Renewable Farming

China’s grain imports accelerate as Chinese farmers hang onto stocks for higher prices

On July 24 we asked: “Is China stocking up on corn, beans as a buffer against flood damage to China’s crops?” New evidence confirms “yes” — even though official Chinese stocks report claim a great 2020 crop and abundant stocks. 

August 17, 2020 — Here’s a headline in today’s South China Morning Post: “China drought, heavy rains spark concern over grain supply as Xi Jinping launches campaign against food waste.”  The author, Orange Wang, writes that “Many farmers are hoarding crops in expectation that prices will continue rising because of low supply, traders say.”

Dry weather early in the season, then torrential rains during late summer in key crop-growing regions, plus Covid-19 stress, caused disruptions which local farmers see, but official statistics may not reflect accurately. 

The South China Post report says President Xi Jinping “emphasized grain supply security during a visit to Jilin province in July and again last week when he made an unusual instruction for people not to waste food.”

As in the days of Mao Zedong, communist officials across the nation amplified their leader’s statement about reducing food waste into a national campaign. Such a powerful reaction probably wouldn’t have resonated widely unless facts on the ground amplified it. Some officials even talked of punishing food waste.

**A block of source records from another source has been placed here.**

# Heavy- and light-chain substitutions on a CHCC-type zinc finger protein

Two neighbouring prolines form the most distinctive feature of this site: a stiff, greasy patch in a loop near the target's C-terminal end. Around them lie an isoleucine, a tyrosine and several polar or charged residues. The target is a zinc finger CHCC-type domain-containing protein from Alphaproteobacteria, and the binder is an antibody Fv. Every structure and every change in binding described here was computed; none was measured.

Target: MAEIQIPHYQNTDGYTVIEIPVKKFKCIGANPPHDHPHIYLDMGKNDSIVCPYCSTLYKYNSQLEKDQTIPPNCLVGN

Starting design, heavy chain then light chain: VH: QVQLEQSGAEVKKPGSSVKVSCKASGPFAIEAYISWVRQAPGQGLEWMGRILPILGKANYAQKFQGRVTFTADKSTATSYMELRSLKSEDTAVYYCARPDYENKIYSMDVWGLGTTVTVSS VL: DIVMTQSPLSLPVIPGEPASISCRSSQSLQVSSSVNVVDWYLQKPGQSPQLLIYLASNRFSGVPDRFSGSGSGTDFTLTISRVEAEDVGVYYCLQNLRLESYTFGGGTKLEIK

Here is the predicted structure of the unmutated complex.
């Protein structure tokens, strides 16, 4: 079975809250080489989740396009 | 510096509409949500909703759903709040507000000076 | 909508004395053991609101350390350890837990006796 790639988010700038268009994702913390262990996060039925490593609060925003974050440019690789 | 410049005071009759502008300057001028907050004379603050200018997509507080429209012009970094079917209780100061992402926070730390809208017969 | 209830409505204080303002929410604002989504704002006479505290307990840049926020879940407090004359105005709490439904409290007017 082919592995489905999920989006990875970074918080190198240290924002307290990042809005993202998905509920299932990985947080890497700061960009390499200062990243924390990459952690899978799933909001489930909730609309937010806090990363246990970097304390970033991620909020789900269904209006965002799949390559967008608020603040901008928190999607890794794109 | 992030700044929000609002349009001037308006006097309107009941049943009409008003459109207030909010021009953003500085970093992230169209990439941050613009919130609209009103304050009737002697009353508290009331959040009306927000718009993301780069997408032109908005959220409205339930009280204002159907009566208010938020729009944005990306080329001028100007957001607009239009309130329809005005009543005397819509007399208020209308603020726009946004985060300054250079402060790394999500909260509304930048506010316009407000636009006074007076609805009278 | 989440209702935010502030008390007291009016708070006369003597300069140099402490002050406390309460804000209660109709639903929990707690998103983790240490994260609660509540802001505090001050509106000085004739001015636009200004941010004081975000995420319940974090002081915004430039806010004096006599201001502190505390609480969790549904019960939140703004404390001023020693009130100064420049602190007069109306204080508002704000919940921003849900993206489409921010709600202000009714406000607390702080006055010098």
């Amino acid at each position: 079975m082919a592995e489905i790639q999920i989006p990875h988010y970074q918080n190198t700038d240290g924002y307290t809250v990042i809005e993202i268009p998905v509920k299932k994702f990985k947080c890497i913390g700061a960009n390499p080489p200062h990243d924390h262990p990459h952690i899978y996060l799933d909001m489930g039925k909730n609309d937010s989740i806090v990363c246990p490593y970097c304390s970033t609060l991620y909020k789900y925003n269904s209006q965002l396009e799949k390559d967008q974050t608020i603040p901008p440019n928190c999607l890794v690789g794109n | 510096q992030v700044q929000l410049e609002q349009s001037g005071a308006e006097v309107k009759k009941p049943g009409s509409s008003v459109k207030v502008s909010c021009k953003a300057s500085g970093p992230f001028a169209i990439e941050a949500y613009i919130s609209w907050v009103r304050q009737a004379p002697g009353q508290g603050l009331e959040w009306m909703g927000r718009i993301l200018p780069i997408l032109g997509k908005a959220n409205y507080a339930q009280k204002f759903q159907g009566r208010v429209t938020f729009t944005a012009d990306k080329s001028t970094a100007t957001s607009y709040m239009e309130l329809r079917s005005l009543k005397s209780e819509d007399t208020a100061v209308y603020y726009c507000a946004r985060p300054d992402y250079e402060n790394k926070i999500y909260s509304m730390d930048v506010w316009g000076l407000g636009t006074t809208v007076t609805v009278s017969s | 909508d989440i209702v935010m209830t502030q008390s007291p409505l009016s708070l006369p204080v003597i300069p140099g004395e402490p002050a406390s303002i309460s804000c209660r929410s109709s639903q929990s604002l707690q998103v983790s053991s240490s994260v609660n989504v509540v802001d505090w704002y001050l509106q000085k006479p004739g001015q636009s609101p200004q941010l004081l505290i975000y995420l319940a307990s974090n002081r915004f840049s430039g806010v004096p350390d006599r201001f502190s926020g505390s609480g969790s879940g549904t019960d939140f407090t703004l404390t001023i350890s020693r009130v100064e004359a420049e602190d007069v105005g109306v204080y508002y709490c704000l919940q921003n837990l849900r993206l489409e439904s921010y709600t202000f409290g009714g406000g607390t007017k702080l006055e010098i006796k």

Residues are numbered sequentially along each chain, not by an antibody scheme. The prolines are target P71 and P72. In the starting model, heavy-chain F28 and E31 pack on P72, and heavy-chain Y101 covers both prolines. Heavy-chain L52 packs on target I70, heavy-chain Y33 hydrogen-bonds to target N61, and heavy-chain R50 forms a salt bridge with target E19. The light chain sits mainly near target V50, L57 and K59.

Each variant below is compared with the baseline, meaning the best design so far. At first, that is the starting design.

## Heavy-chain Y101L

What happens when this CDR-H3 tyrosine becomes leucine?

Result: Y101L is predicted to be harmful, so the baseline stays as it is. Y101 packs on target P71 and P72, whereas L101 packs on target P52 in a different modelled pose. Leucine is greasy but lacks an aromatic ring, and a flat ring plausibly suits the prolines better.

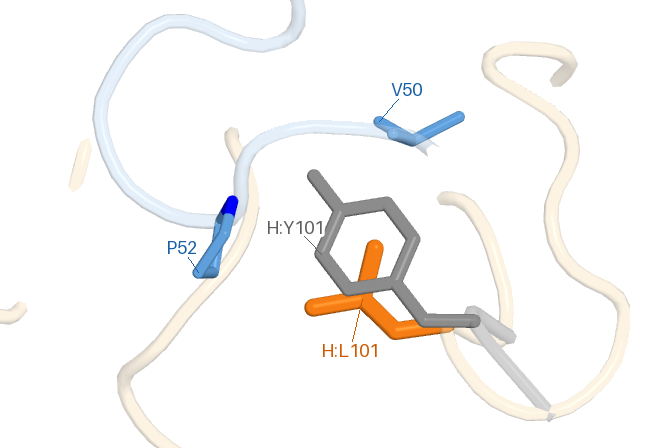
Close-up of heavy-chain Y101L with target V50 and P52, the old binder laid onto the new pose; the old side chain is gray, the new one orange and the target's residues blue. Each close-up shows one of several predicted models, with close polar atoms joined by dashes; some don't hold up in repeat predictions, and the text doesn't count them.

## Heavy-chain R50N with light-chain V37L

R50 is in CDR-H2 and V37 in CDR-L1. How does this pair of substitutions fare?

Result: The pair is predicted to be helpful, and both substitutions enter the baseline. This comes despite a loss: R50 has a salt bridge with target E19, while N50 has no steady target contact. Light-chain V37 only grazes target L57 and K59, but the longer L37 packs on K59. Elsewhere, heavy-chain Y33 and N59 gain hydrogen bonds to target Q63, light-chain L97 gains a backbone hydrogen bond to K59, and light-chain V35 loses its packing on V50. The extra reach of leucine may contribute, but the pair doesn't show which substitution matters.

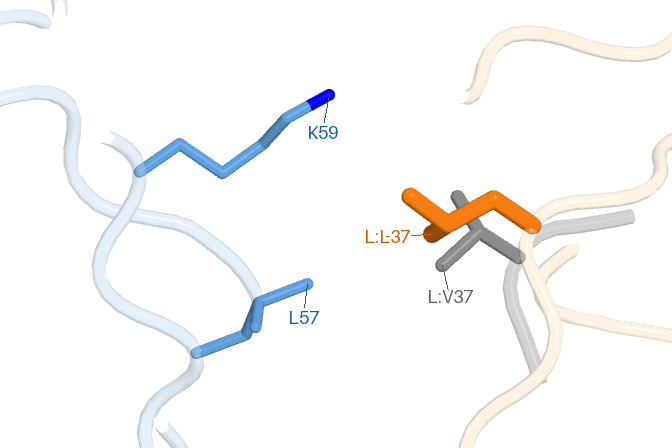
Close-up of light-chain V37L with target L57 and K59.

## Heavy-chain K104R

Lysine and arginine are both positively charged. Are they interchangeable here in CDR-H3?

Another signal: Last week Chinese grain importers ordered 32 million bushels of U.S. grain sorghum, a record weekly sale.  Ag Professional has an extensive report on the sale here

Our earlier report on China’s purchases focused on China’s persistent flood damage this season.

Update September 16:  Canadian ag market analyst Mike Jubinville reported this evening:

“The corn market is increasingly taking note of crop damage in China stemming from three late-season typhoons following flooding earlier in the season. That, paired with high Chinese corn prices and reports of depleted stockpiles, has analysts calling for a big jump in Chinese corn imports. Some sources are signaling China could bring in anywhere from 15 MMT to 30 MMT of corn from all origins, with most estimates coming in the 20 MMT to 25 MMT range. That’s a staggering amount of imports. In contrast, USDA last week projected China would import just 7 MMT of corn in 2020-21.”